● Exercise goal:
Restate word for word the line containing "VL W50I beside target D13, A16 and S17." and all remaining lines of the entries below.

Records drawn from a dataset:
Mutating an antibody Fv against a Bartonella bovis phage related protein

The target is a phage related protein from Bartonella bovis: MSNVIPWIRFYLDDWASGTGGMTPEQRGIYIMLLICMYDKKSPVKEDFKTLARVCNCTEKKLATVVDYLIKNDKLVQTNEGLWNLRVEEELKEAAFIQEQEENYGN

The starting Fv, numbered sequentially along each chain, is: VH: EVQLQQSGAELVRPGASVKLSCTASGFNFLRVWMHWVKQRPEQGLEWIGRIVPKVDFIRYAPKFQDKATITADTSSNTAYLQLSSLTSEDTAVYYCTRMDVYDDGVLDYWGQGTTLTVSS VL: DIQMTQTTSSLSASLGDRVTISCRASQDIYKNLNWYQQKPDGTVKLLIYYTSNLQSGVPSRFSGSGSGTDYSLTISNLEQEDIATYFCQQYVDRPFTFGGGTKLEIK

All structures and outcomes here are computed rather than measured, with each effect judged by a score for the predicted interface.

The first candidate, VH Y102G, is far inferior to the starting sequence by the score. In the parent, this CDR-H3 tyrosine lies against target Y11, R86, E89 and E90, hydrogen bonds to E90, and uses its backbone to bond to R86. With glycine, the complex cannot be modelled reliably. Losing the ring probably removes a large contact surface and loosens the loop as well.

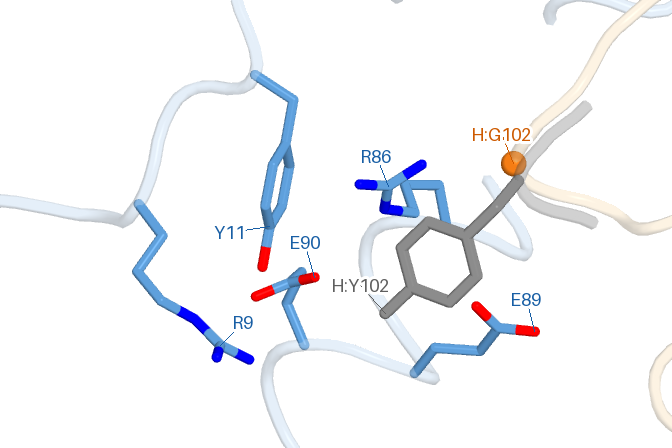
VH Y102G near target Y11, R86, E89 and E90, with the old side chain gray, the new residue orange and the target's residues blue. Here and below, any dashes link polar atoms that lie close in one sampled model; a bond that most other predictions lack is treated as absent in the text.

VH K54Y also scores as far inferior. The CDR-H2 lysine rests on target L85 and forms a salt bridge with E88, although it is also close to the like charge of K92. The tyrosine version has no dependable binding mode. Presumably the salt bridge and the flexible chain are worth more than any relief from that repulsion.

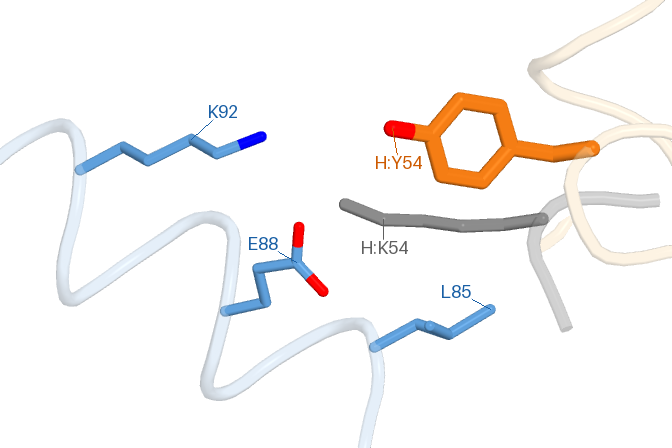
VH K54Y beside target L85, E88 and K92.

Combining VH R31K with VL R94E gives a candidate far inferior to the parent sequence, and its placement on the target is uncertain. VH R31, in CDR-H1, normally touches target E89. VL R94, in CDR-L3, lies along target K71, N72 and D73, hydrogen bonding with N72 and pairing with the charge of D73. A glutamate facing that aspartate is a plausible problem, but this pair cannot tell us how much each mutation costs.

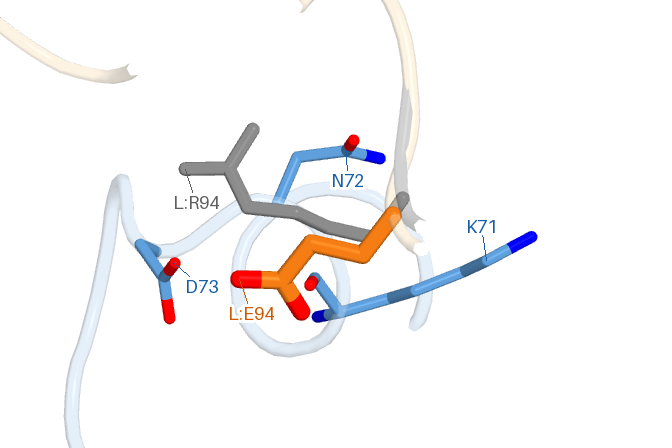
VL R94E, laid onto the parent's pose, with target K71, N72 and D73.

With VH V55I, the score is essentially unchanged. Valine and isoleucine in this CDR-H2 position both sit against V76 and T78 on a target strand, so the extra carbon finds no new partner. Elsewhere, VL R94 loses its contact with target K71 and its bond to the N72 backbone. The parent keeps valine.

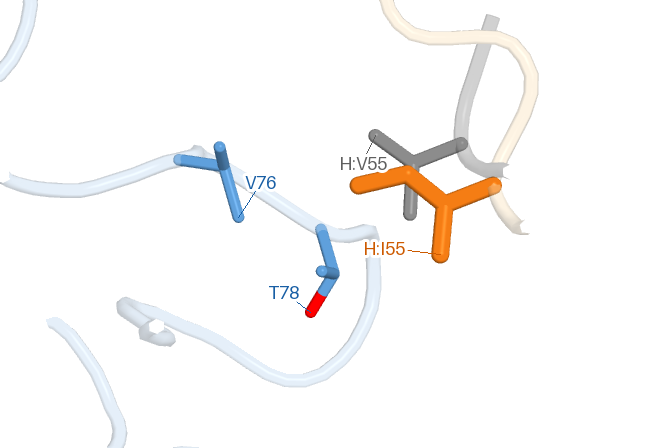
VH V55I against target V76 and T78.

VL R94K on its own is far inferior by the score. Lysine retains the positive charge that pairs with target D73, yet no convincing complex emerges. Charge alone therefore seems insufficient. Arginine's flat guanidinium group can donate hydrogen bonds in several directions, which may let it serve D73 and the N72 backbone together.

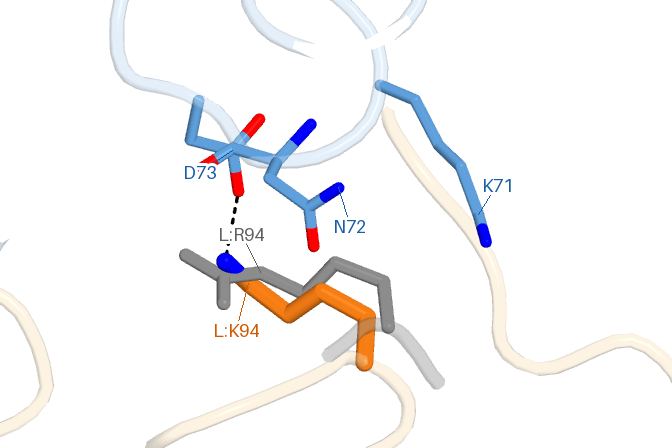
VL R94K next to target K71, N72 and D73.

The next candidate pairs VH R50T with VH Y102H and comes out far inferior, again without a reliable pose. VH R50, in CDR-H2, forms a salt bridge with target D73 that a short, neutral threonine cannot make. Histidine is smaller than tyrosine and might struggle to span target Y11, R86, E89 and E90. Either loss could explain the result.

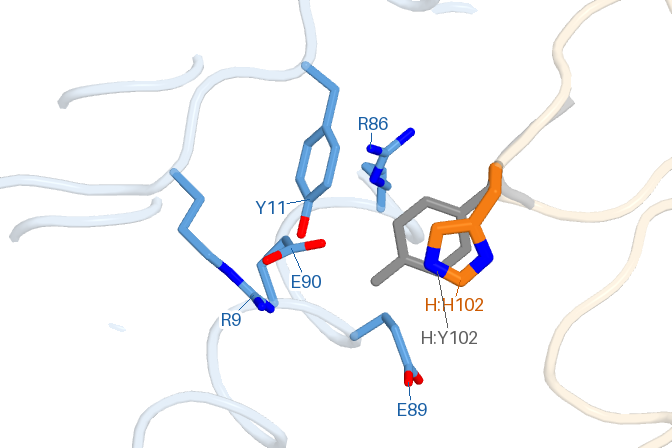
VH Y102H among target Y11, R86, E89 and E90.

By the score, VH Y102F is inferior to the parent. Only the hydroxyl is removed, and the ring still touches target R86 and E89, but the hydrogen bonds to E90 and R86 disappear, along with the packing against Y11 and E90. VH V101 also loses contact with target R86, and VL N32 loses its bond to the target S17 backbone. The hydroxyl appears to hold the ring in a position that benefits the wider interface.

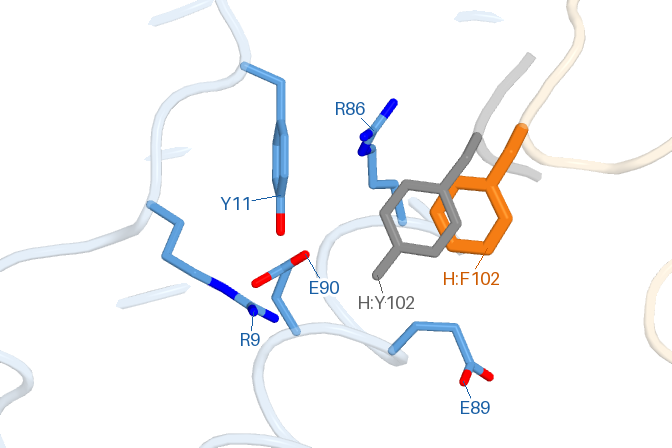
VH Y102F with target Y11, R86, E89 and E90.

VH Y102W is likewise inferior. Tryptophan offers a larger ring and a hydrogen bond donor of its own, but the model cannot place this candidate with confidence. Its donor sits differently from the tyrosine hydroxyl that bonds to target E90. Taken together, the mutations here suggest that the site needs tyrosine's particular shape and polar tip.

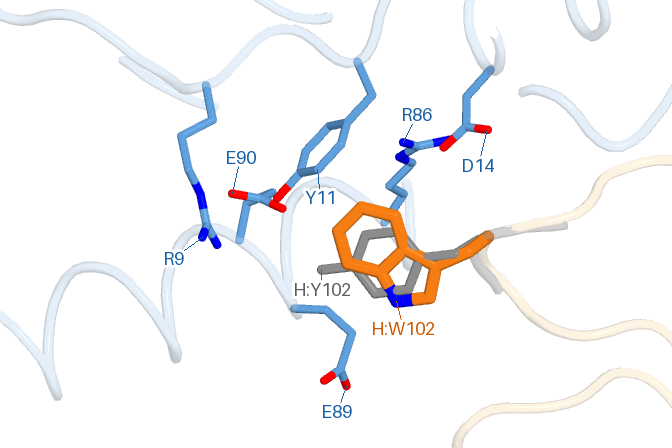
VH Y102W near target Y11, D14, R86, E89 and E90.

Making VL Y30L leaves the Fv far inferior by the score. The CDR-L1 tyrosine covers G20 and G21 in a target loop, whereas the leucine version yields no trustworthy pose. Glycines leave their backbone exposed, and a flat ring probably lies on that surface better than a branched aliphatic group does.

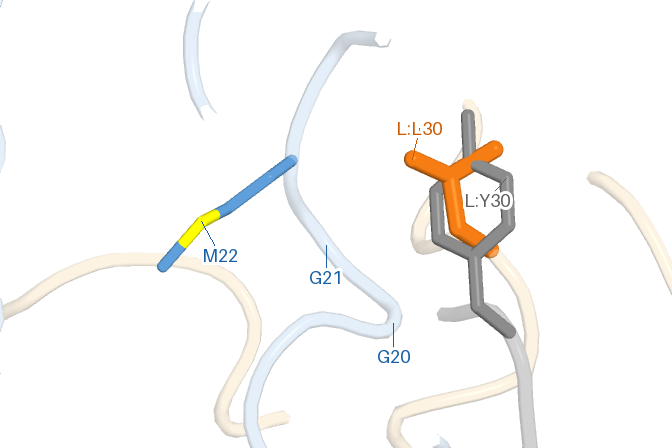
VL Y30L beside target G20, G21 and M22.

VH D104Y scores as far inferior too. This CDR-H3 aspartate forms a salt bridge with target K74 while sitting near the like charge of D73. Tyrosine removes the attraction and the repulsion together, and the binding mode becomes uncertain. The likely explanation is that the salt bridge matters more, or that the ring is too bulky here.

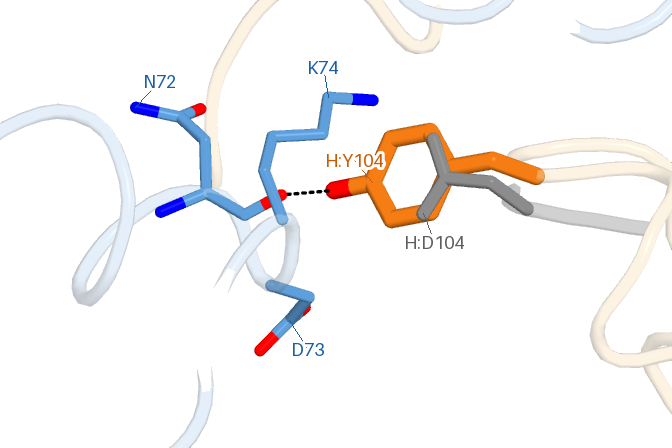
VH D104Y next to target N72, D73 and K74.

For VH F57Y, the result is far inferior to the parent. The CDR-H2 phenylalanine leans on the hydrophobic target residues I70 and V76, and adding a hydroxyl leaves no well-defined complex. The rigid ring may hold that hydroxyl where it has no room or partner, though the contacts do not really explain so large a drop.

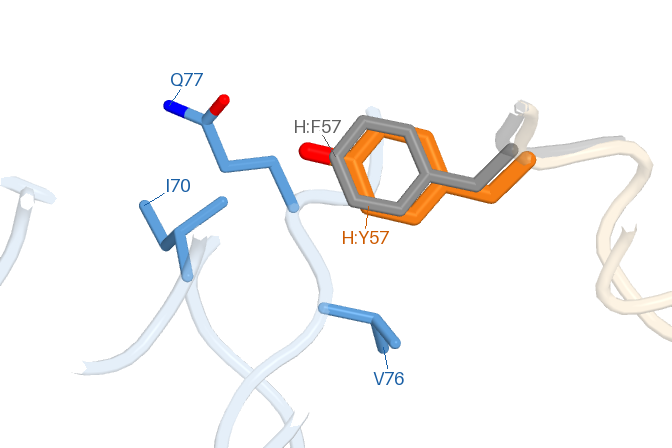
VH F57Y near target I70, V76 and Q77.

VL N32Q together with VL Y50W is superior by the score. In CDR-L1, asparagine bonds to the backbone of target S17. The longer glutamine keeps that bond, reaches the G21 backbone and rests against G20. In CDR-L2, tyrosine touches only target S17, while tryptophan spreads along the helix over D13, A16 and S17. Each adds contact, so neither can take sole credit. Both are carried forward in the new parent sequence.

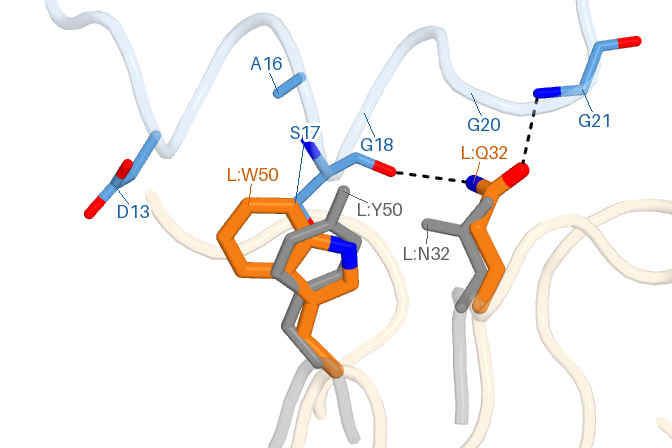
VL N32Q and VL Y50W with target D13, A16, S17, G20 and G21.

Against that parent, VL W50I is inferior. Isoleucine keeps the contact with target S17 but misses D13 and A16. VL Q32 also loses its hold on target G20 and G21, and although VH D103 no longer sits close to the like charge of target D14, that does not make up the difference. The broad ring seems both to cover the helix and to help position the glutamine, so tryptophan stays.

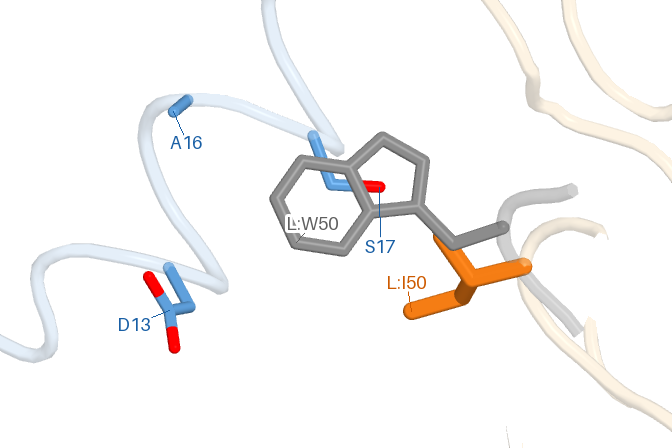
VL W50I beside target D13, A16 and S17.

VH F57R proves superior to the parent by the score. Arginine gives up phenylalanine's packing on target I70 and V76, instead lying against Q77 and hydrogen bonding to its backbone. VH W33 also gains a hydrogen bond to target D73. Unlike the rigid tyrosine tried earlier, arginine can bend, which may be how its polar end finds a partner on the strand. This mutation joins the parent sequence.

● Answer to this exercise:
VL W50I beside target D13, A16 and S17.

VH F57R proves superior to the parent by the score. Arginine gives up phenylalanine's packing on target I70 and V76, instead lying against Q77 and hydrogen bonding to its backbone. VH W33 also gains a hydrogen bond to target D73. Unlike the rigid tyrosine tried earlier, arginine can bend, which may be how its polar end finds a partner on the strand. This mutation joins the parent sequence.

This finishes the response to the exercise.